The discount store chain reported first-quarter earnings per share (EPS) of $0.60, which fell short of analysts' expectations of $0.63. Quarterly revenue was $811.9 million, also below the forecasted $835.01 million.
Comparable sales decreased by 2.3%, whereas analysts had anticipated a growth of 1.42%.
The stock plummeted more than 16% in pre-market trading.
Five Below expects second-quarter EPS for 2024 to range between $0.57 and $0.69, significantly below the forecasted $0.99. Revenue is projected to be between $830 million and $850 million, also lower than the expected $883 million.
For fiscal year 2024, Five Below anticipates EPS to range from $5.00 to $5.40, down from the previous estimate of $5.71 to $6.22, and below analysts' expectations of $6.00. Revenue for 2024 is expected to be between $3.79 billion and $3.87 billion, lower than the previous forecast of $3.97 billion to $4.07 billion.
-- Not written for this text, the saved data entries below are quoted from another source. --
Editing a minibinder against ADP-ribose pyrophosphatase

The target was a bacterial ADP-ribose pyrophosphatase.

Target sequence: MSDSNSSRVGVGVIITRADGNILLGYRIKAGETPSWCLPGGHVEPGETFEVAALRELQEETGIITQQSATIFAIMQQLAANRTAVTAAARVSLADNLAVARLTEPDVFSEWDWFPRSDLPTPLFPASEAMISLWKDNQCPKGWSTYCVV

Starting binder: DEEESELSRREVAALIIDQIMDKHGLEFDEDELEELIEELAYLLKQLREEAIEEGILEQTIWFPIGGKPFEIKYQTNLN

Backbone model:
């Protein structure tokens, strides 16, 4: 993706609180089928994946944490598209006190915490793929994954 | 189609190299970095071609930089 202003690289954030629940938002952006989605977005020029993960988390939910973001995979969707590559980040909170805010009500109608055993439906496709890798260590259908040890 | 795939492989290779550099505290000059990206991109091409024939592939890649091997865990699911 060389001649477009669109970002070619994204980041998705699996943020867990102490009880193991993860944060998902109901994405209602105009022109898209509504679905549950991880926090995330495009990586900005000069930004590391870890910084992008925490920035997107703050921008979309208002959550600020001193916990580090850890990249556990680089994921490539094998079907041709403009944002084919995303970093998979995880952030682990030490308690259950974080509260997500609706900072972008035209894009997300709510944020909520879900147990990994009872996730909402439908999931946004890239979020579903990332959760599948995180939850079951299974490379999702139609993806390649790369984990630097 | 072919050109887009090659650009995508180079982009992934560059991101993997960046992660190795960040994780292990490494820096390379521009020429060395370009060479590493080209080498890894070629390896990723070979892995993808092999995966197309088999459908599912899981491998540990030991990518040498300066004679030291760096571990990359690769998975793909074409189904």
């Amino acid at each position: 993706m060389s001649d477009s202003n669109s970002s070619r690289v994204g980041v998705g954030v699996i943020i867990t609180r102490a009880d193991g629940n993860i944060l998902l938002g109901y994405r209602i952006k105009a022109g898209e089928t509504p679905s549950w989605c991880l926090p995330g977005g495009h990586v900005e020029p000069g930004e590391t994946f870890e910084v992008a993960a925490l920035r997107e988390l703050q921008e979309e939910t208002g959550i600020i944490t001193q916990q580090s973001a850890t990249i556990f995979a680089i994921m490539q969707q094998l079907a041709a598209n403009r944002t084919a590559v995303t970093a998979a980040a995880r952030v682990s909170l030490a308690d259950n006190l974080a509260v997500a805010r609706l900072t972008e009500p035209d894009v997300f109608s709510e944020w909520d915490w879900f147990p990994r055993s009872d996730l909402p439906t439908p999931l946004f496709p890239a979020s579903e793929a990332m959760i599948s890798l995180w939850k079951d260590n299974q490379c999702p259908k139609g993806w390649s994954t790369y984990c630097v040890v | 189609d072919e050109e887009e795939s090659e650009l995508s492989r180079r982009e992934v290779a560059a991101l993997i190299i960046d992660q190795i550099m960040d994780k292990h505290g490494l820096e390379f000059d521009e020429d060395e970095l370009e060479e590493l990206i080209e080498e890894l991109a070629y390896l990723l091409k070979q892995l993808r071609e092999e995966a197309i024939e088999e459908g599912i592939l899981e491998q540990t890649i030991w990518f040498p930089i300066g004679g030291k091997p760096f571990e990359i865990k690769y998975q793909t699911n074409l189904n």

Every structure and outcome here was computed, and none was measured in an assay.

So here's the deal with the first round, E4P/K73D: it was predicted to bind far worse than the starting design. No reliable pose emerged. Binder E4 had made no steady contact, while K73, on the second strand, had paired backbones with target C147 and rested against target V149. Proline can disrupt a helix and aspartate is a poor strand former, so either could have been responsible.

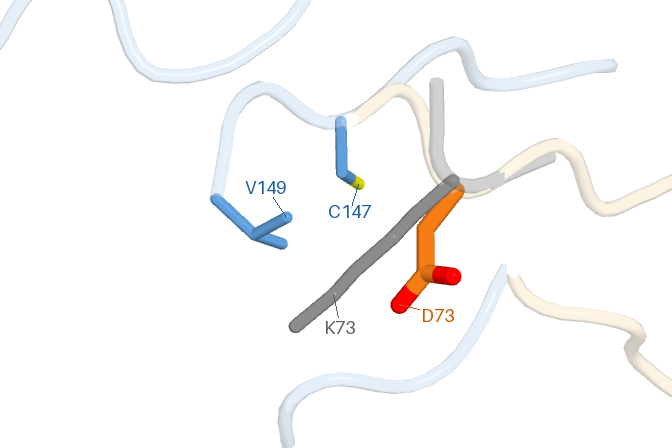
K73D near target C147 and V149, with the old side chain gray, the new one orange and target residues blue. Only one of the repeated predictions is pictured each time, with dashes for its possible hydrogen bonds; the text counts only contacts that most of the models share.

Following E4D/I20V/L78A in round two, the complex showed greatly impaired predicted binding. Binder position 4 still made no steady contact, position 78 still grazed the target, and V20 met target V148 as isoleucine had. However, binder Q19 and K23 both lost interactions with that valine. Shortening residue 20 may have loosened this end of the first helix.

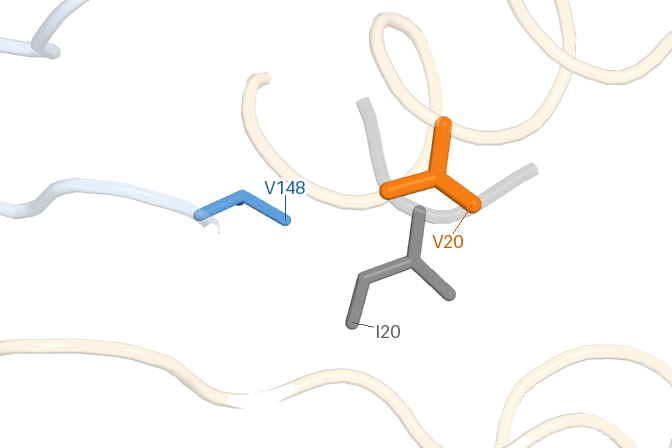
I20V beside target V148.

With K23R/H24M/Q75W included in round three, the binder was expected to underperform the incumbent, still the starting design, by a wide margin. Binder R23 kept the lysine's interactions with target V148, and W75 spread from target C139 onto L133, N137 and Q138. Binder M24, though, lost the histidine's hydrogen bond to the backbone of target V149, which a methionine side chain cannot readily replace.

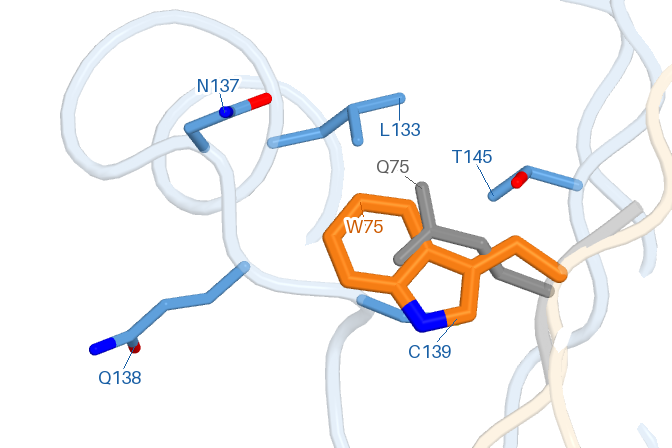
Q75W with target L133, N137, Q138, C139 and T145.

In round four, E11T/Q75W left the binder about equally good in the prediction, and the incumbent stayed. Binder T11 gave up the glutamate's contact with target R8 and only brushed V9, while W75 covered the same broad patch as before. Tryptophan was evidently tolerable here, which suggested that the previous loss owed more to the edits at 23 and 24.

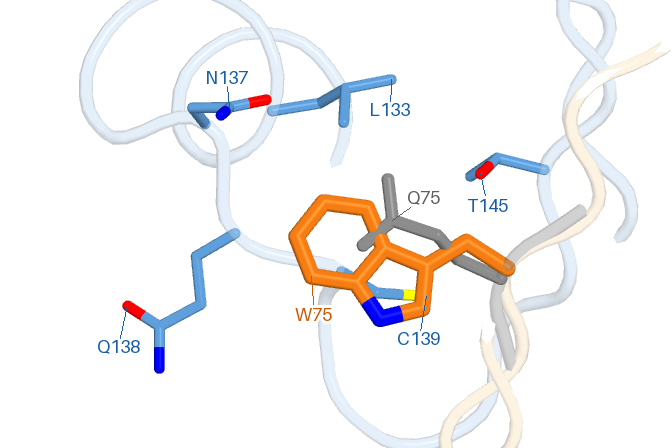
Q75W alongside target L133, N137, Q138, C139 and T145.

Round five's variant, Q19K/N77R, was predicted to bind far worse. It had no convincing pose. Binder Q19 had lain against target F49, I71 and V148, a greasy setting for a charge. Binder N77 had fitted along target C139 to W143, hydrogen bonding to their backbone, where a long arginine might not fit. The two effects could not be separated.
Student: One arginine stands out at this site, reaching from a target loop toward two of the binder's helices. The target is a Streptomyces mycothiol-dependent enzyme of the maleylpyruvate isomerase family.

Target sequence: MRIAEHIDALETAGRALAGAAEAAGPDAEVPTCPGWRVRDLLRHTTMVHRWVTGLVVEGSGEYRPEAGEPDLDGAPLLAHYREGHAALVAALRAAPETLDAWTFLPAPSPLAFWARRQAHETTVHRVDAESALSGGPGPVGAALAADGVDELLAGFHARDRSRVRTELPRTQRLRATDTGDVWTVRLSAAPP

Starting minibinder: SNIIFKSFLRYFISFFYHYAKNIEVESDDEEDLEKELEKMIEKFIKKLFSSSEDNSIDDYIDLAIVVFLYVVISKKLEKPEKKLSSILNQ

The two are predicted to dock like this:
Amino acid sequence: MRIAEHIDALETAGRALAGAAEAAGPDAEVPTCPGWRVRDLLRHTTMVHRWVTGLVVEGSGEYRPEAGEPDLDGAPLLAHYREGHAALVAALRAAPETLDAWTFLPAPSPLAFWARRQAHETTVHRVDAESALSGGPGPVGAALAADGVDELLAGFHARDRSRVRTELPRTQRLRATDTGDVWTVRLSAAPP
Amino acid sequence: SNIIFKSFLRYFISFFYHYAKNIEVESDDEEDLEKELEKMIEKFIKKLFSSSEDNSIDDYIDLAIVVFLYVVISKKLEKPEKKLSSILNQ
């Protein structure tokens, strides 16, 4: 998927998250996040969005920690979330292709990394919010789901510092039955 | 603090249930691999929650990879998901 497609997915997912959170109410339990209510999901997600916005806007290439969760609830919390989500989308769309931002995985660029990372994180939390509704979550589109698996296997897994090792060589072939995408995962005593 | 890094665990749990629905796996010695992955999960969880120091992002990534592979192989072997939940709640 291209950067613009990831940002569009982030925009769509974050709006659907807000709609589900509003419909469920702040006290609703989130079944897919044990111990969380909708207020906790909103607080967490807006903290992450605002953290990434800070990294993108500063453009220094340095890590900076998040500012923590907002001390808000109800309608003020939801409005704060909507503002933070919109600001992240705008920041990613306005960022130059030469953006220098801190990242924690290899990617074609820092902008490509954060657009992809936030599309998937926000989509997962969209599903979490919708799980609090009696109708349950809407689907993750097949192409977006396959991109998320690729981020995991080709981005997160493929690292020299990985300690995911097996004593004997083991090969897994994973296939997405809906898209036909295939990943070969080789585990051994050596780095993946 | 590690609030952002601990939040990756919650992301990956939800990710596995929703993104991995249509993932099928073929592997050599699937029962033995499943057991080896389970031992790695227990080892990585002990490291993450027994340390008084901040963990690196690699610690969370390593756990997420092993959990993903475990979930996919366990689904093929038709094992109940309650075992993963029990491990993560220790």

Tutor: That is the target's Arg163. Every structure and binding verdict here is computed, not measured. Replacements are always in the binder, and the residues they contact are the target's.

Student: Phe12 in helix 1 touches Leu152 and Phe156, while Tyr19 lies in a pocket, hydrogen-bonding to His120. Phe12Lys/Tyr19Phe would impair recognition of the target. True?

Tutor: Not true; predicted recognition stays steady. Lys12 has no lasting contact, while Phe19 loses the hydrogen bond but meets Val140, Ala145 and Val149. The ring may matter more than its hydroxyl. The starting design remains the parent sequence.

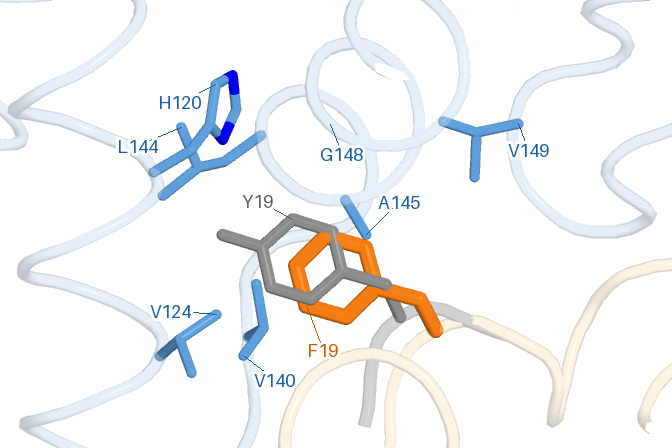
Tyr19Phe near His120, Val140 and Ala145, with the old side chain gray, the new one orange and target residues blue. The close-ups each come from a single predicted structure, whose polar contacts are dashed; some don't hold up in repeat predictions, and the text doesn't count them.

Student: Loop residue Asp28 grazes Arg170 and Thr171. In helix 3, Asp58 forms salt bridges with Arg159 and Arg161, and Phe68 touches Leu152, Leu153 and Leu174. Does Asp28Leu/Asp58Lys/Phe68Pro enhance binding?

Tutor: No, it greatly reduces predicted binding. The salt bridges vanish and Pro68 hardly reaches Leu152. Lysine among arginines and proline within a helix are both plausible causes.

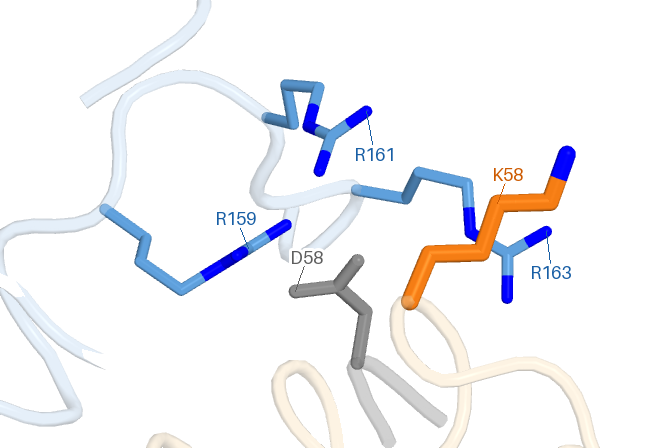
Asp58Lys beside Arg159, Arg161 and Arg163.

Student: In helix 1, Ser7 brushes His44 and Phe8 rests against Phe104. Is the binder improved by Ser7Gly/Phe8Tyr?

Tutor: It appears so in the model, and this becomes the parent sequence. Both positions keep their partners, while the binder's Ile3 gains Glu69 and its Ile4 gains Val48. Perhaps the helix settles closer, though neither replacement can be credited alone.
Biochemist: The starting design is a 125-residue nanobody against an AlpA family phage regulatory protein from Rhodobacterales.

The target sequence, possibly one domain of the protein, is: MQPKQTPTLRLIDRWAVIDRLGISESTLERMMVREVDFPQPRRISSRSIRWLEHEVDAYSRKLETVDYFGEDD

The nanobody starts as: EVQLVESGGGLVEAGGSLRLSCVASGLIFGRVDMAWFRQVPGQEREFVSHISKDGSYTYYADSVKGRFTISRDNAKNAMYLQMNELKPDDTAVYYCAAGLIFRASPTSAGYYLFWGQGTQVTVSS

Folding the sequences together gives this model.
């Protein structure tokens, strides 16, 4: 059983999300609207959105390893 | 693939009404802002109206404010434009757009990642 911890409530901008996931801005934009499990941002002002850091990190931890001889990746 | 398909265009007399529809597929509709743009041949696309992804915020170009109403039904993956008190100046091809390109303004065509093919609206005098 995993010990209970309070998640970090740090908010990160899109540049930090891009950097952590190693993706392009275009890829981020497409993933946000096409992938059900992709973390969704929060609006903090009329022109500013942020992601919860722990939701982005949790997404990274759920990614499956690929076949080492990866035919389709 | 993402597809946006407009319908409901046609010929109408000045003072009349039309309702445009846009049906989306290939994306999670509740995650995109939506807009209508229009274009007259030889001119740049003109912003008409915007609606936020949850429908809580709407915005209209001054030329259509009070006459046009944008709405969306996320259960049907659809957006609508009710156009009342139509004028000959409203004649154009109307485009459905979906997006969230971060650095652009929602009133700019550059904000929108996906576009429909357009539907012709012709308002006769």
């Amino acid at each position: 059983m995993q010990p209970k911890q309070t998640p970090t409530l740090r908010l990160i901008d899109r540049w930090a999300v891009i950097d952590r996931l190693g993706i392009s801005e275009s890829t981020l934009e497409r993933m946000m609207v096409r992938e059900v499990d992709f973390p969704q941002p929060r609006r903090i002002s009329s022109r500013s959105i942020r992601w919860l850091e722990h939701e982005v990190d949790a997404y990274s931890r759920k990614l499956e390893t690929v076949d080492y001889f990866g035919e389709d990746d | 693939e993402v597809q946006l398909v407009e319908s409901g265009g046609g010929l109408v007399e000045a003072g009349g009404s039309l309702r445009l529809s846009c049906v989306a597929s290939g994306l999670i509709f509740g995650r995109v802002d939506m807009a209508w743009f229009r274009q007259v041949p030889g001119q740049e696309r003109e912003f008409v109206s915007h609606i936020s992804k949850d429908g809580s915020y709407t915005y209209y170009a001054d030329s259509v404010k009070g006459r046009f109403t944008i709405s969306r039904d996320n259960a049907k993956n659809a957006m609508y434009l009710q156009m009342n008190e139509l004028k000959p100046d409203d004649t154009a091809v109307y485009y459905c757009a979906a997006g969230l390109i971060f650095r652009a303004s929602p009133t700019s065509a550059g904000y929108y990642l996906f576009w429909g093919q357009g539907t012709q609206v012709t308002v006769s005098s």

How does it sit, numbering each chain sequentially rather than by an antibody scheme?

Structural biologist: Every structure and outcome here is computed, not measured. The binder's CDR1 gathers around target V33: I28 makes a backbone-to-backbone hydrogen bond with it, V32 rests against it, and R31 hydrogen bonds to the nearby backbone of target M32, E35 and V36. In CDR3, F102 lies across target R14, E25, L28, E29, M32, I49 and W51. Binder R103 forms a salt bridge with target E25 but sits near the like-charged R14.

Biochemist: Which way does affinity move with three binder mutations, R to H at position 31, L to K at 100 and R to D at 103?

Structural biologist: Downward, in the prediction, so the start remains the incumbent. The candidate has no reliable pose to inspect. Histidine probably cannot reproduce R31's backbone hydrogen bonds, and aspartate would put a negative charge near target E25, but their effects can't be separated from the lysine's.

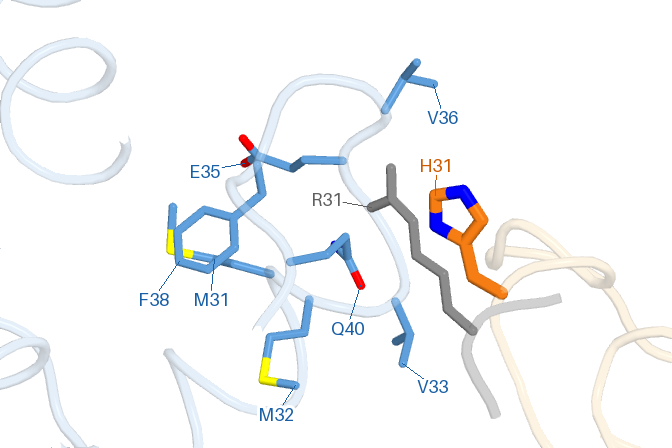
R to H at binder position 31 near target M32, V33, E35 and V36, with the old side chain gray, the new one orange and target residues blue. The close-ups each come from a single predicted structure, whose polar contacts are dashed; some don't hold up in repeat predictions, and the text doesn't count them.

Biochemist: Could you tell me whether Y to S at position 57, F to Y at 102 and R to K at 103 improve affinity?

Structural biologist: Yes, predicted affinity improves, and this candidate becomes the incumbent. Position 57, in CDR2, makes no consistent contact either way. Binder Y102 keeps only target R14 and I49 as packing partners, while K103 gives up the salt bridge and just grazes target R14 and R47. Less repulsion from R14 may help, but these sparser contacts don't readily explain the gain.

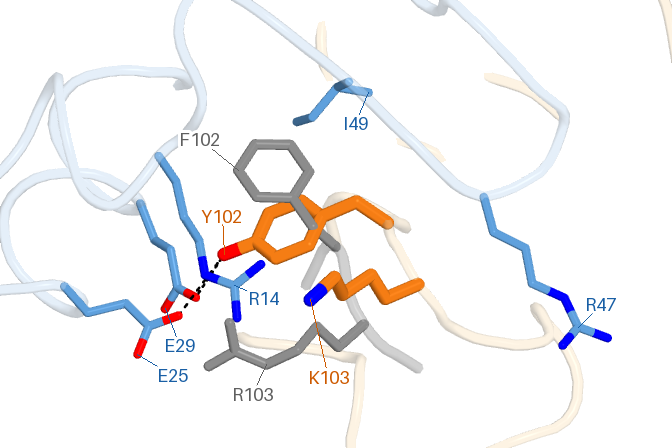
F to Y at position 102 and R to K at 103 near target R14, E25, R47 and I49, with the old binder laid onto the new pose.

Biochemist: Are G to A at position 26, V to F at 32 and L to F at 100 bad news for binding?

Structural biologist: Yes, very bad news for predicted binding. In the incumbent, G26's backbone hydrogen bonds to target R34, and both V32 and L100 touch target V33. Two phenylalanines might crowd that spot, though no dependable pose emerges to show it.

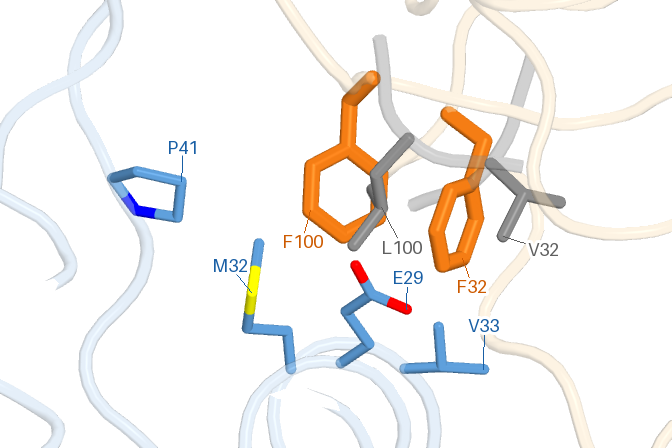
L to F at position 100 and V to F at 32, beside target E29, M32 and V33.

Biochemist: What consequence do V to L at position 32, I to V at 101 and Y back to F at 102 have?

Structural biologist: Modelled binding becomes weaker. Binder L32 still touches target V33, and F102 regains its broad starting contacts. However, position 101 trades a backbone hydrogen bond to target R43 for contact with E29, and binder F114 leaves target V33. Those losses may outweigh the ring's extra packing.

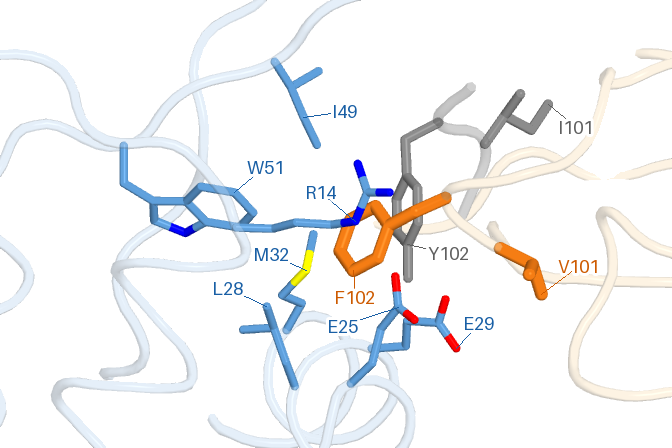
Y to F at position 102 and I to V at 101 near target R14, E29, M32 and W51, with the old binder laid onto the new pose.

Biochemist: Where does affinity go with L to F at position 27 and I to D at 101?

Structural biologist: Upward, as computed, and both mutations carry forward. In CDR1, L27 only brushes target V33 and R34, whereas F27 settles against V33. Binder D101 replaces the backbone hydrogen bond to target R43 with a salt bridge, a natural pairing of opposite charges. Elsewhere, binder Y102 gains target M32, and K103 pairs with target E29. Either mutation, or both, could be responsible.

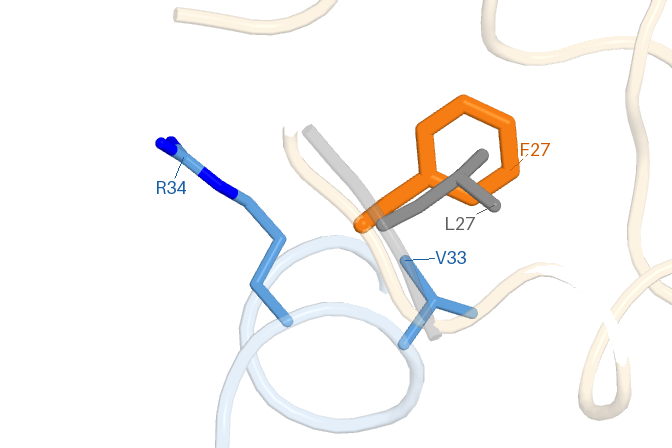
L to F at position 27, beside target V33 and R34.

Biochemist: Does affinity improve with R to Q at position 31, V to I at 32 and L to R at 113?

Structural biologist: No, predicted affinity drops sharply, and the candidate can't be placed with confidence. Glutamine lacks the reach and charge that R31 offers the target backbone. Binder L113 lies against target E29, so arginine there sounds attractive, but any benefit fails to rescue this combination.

Analysts had predicted $4.03 billion.
Capital expenditures for fiscal year 2024 are expected to be approximately $345 million to $355 million.
In an earnings report, Goldman Sachs analysts stated: “Based on FIVE’s soft same-store sales, we believe the pressure on low-income consumers may be greater than we initially anticipated.”
“However, despite short-term headwinds, we maintain a buy rating as FIVE’s long-term growth prospects remain intact. If recent pricing and marketing tests prove successful, there could be potential upside in demand in the latter half of the year,” they added.